## What the task requires
Every entry below is to be returned unchanged. Images are not part of the copy.

## Dataset extract
-*-

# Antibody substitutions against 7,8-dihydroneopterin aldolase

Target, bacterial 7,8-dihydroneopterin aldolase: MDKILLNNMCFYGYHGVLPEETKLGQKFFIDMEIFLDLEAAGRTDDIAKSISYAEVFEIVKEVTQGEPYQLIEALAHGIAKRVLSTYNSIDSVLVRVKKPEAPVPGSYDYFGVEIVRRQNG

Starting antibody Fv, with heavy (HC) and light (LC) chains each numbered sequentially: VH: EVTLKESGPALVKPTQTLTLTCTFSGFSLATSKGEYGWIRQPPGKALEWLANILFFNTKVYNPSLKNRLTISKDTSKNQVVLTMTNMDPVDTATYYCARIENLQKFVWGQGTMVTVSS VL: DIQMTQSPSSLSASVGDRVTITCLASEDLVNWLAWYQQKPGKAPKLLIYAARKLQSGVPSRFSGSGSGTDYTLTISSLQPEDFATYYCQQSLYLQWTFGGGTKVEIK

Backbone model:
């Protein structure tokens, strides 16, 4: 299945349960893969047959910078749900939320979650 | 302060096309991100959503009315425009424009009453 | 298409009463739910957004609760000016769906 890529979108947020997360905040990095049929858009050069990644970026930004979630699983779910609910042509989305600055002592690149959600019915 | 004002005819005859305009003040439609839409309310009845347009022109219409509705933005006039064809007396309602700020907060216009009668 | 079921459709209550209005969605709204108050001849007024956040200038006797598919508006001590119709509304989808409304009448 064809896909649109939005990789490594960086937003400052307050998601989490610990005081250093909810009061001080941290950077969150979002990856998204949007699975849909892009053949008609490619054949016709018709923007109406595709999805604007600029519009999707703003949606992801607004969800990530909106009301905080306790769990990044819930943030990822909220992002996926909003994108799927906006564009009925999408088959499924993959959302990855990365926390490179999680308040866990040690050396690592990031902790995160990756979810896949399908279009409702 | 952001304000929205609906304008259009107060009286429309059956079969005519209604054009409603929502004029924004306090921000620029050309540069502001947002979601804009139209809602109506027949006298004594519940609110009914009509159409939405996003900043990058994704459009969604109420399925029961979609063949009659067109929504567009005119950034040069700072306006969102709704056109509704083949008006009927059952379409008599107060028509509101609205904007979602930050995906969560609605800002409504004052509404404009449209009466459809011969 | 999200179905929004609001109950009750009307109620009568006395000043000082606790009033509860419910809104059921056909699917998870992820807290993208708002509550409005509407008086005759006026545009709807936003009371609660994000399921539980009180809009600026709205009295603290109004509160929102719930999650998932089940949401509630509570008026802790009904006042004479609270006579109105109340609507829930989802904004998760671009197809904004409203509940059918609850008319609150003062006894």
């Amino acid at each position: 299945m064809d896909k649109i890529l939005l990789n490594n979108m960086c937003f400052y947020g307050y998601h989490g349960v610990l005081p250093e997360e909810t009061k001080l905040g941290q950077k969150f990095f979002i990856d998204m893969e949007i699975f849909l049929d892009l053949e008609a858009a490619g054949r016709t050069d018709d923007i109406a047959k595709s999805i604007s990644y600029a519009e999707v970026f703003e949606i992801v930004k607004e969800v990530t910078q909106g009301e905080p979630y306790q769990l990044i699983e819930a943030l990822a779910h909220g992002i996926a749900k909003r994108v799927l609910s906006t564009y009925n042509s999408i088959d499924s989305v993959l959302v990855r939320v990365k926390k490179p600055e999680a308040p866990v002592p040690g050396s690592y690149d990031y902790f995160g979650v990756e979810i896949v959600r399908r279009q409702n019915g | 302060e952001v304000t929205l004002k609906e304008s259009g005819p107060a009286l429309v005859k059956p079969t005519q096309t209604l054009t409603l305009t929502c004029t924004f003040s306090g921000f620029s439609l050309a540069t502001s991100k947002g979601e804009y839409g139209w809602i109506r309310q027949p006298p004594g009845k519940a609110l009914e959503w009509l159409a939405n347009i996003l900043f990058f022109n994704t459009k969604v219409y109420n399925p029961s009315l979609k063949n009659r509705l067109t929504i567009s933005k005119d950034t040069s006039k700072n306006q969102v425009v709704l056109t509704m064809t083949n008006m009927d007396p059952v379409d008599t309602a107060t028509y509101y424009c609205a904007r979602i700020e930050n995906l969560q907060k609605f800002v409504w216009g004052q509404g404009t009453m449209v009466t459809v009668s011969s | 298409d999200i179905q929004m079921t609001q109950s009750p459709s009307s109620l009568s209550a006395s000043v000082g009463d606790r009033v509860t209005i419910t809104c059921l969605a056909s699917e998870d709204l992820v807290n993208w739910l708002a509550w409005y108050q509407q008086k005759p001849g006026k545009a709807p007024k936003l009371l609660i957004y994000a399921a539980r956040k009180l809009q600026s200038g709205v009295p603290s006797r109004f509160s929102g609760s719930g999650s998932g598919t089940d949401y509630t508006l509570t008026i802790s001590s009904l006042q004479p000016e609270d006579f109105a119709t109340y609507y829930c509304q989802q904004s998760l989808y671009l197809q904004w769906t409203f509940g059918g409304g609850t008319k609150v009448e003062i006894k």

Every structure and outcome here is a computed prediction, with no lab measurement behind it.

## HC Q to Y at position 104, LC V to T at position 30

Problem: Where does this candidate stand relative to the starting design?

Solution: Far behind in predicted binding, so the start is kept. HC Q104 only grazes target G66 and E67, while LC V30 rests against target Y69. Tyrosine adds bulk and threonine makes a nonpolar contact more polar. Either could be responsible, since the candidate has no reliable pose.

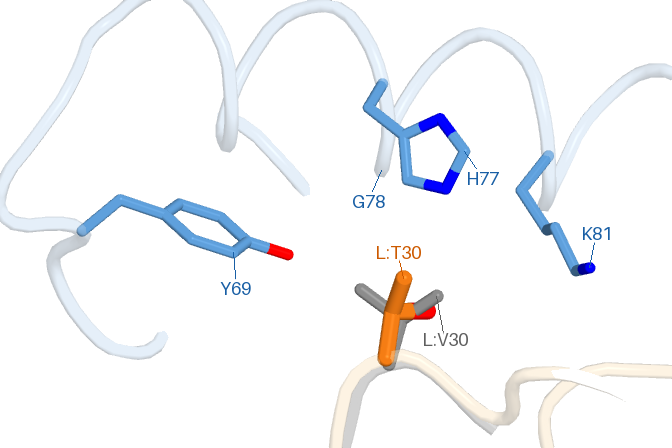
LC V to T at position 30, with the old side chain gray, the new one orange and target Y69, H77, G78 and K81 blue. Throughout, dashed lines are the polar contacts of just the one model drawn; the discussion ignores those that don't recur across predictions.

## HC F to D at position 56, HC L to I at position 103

-*-

## Result of the exercise
# Antibody substitutions against 7,8-dihydroneopterin aldolase

Target, bacterial 7,8-dihydroneopterin aldolase: MDKILLNNMCFYGYHGVLPEETKLGQKFFIDMEIFLDLEAAGRTDDIAKSISYAEVFEIVKEVTQGEPYQLIEALAHGIAKRVLSTYNSIDSVLVRVKKPEAPVPGSYDYFGVEIVRRQNG

Starting antibody Fv, with heavy (HC) and light (LC) chains each numbered sequentially: VH: EVTLKESGPALVKPTQTLTLTCTFSGFSLATSKGEYGWIRQPPGKALEWLANILFFNTKVYNPSLKNRLTISKDTSKNQVVLTMTNMDPVDTATYYCARIENLQKFVWGQGTMVTVSS VL: DIQMTQSPSSLSASVGDRVTITCLASEDLVNWLAWYQQKPGKAPKLLIYAARKLQSGVPSRFSGSGSGTDYTLTISSLQPEDFATYYCQQSLYLQWTFGGGTKVEIK

Backbone model:
């Protein structure tokens, strides 16, 4: 299945349960893969047959910078749900939320979650 | 302060096309991100959503009315425009424009009453 | 298409009463739910957004609760000016769906 890529979108947020997360905040990095049929858009050069990644970026930004979630699983779910609910042509989305600055002592690149959600019915 | 004002005819005859305009003040439609839409309310009845347009022109219409509705933005006039064809007396309602700020907060216009009668 | 079921459709209550209005969605709204108050001849007024956040200038006797598919508006001590119709509304989808409304009448 064809896909649109939005990789490594960086937003400052307050998601989490610990005081250093909810009061001080941290950077969150979002990856998204949007699975849909892009053949008609490619054949016709018709923007109406595709999805604007600029519009999707703003949606992801607004969800990530909106009301905080306790769990990044819930943030990822909220992002996926909003994108799927906006564009009925999408088959499924993959959302990855990365926390490179999680308040866990040690050396690592990031902790995160990756979810896949399908279009409702 | 952001304000929205609906304008259009107060009286429309059956079969005519209604054009409603929502004029924004306090921000620029050309540069502001947002979601804009139209809602109506027949006298004594519940609110009914009509159409939405996003900043990058994704459009969604109420399925029961979609063949009659067109929504567009005119950034040069700072306006969102709704056109509704083949008006009927059952379409008599107060028509509101609205904007979602930050995906969560609605800002409504004052509404404009449209009466459809011969 | 999200179905929004609001109950009750009307109620009568006395000043000082606790009033509860419910809104059921056909699917998870992820807290993208708002509550409005509407008086005759006026545009709807936003009371609660994000399921539980009180809009600026709205009295603290109004509160929102719930999650998932089940949401509630509570008026802790009904006042004479609270006579109105109340609507829930989802904004998760671009197809904004409203509940059918609850008319609150003062006894």
């Amino acid at each position: 299945m064809d896909k649109i890529l939005l990789n490594n979108m960086c937003f400052y947020g307050y998601h989490g349960v610990l005081p250093e997360e909810t009061k001080l905040g941290q950077k969150f990095f979002i990856d998204m893969e949007i699975f849909l049929d892009l053949e008609a858009a490619g054949r016709t050069d018709d923007i109406a047959k595709s999805i604007s990644y600029a519009e999707v970026f703003e949606i992801v930004k607004e969800v990530t910078q909106g009301e905080p979630y306790q769990l990044i699983e819930a943030l990822a779910h909220g992002i996926a749900k909003r994108v799927l609910s906006t564009y009925n042509s999408i088959d499924s989305v993959l959302v990855r939320v990365k926390k490179p600055e999680a308040p866990v002592p040690g050396s690592y690149d990031y902790f995160g979650v990756e979810i896949v959600r399908r279009q409702n019915g | 302060e952001v304000t929205l004002k609906e304008s259009g005819p107060a009286l429309v005859k059956p079969t005519q096309t209604l054009t409603l305009t929502c004029t924004f003040s306090g921000f620029s439609l050309a540069t502001s991100k947002g979601e804009y839409g139209w809602i109506r309310q027949p006298p004594g009845k519940a609110l009914e959503w009509l159409a939405n347009i996003l900043f990058f022109n994704t459009k969604v219409y109420n399925p029961s009315l979609k063949n009659r509705l067109t929504i567009s933005k005119d950034t040069s006039k700072n306006q969102v425009v709704l056109t509704m064809t083949n008006m009927d007396p059952v379409d008599t309602a107060t028509y509101y424009c609205a904007r979602i700020e930050n995906l969560q907060k609605f800002v409504w216009g004052q509404g404009t009453m449209v009466t459809v009668s011969s | 298409d999200i179905q929004m079921t609001q109950s009750p459709s009307s109620l009568s209550a006395s000043v000082g009463d606790r009033v509860t209005i419910t809104c059921l969605a056909s699917e998870d709204l992820v807290n993208w739910l708002a509550w409005y108050q509407q008086k005759p001849g006026k545009a709807p007024k936003l009371l609660i957004y994000a399921a539980r956040k009180l809009q600026s200038g709205v009295p603290s006797r109004f509160s929102g609760s719930g999650s998932g598919t089940d949401y509630t508006l509570t008026i802790s001590s009904l006042q004479p000016e609270d006579f109105a119709t109340y609507y829930c509304q989802q904004s998760l989808y671009l197809q904004w769906t409203f509940g059918g409304g609850t008319k609150v009448e003062i006894k």

Every structure and outcome here is a computed prediction, with no lab measurement behind it.

## HC Q to Y at position 104, LC V to T at position 30

Problem: Where does this candidate stand relative to the starting design?

Solution: Far behind in predicted binding, so the start is kept. HC Q104 only grazes target G66 and E67, while LC V30 rests against target Y69. Tyrosine adds bulk and threonine makes a nonpolar contact more polar. Either could be responsible, since the candidate has no reliable pose.

LC V to T at position 30, with the old side chain gray, the new one orange and target Y69, H77, G78 and K81 blue. Throughout, dashed lines are the polar contacts of just the one model drawn; the discussion ignores those that don't recur across predictions.

## HC F to D at position 56, HC L to I at position 103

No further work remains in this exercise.